Roberto Spada già era in carcere per aver aggredito con una testata il giornalista della Rai Daniele Piervincenzi. Secondo i giudici è lui il mandante degli omicidi di Giovanni Galleoni e Francesco Antonini, avvenuti a Ostia nel 2011. Per gli altri 14 imputati le pene vanno dai tre ai sedici anni di carcere. Lunga la lista dei reati contestati che vanno dall'associazione di stampo mafioso all'omicidio, dall'estorsione all'usura, dalla detenzione e porto di armi e di esplosivi a incendio e danneggiamento aggravati e altri crimini contro la persona. Ancora, tra i capi di imputazione il traffico di stupefacenti, l'attribuzione fittizia di beni e l'acquisizione, in modo diretto e indiretto, della gestione e il controllo di attività economiche, e appalti legati a stabilimenti balneari, sale giochi e negozi.
Decisive nel processo le testimonianze di alcuni collaboratori di giustizia tra i quali Tamara Ianni e il convivente Michael Cardoni, grazie ai quali gli inquirenti hanno ricostruito i tasselli che hanno permesso agli Spada di impadronirsi del litorale romano facendo affari d’oro.
«La Corte d’Appello ha confermato oggi l'accusa di associazione a delinquere di stampo mafioso per il clan Spada. A Roma non c’è spazio per questi criminali. Noi siamo al fianco dei cittadini onesti che denunciano violenze e soprusi». Così ha commentato la sentenza la sindaca di Roma Virginia Raggi in un breve tweet. Il tribunale di Roma aveva già condannato un altro esponente del clan, Armando Spada, per le minacce rivolte alla giornalista Federica Angeli.

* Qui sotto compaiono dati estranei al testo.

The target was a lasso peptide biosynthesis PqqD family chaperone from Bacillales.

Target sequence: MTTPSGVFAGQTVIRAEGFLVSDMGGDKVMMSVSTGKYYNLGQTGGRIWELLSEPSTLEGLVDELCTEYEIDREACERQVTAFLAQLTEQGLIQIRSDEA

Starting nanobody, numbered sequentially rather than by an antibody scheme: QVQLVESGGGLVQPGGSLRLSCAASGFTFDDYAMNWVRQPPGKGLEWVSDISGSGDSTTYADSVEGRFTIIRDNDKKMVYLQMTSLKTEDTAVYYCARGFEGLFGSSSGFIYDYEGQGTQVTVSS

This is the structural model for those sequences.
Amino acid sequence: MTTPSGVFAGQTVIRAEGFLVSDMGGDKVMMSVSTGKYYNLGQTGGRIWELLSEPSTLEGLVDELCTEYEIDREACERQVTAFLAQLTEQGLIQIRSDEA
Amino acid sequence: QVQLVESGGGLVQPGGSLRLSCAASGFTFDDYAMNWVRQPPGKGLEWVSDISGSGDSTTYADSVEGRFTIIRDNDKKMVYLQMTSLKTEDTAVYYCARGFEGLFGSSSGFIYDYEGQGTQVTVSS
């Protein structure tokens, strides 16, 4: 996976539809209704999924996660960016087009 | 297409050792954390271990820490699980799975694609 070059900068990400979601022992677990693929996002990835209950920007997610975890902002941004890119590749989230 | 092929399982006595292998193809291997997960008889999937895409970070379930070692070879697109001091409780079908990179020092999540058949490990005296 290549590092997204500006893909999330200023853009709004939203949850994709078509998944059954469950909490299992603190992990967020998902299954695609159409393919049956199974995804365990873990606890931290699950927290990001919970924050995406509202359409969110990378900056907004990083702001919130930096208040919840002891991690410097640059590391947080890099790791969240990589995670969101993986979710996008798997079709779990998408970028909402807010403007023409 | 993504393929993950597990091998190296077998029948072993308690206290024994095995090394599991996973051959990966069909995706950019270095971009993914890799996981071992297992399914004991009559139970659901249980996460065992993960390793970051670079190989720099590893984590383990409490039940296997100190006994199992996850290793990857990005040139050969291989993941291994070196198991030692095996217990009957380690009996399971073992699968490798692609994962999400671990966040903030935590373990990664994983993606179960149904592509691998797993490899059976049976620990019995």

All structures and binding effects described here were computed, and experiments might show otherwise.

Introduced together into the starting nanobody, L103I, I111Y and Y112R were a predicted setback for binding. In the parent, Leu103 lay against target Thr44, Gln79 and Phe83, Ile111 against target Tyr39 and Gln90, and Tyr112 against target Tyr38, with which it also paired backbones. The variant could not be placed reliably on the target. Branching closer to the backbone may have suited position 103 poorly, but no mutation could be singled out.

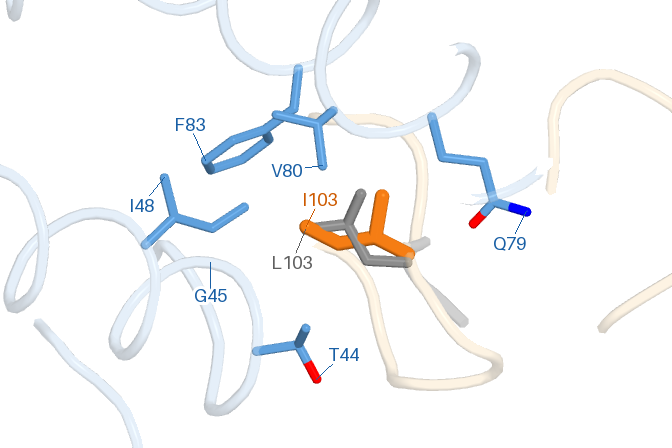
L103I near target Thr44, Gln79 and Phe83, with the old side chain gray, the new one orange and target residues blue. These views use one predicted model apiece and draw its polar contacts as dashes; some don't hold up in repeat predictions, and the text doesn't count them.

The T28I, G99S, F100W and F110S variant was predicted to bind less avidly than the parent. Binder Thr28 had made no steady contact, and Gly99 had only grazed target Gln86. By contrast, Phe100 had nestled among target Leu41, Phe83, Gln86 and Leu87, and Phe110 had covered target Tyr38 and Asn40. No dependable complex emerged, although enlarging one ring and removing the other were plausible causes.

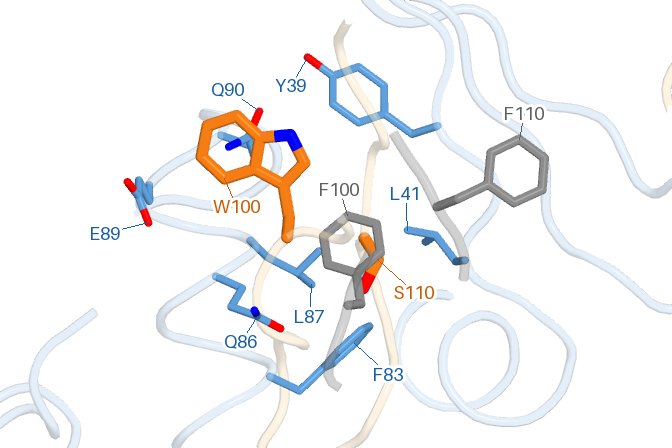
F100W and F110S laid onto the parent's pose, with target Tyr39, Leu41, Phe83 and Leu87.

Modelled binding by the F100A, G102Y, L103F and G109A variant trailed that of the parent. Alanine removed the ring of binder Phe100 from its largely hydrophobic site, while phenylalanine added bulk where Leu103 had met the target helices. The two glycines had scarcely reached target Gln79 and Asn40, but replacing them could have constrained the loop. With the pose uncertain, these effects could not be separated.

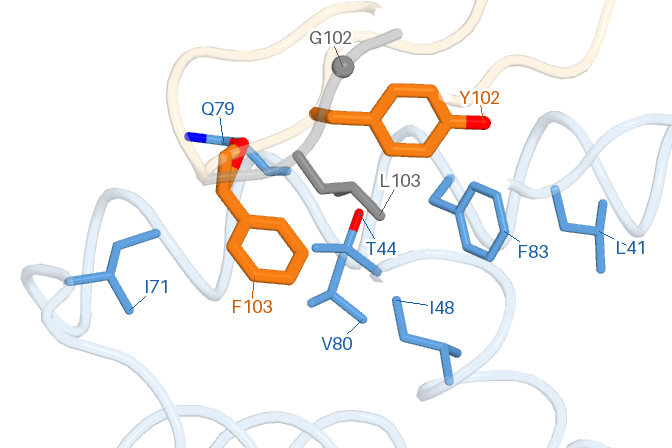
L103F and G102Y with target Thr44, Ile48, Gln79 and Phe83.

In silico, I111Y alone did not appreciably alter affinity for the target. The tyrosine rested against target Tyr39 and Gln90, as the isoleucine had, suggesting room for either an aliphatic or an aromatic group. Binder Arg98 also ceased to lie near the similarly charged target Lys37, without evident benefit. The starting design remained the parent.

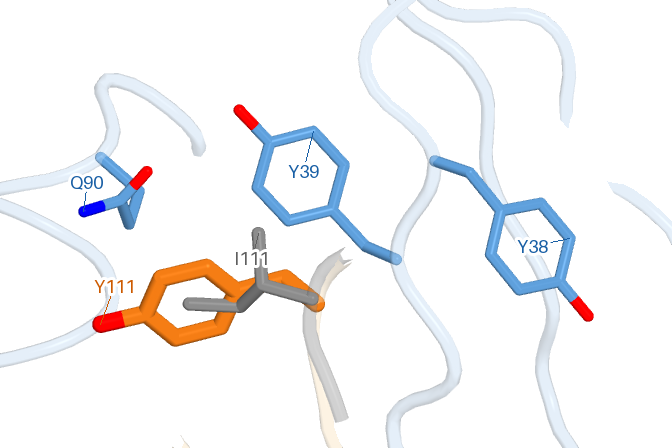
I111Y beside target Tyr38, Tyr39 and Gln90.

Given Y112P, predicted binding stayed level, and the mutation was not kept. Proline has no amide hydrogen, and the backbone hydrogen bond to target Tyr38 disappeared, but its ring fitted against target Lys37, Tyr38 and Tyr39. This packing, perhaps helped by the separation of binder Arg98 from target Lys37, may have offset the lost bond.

«Una sentenza che rafforza la fiducia dei cittadini nello Stato e conferma che le mafie non sono invincibili. E’ proprio per questo che la Regione Lazio si è costituita parte civile nel processo dalla parte dei cittadini onesti, delle vittime e degli investigatori» ha dichiarato Gianpiero Cioffredi, Presidente dell’Osservatorio per la Sicurezza e la Legalità della Regione Lazio.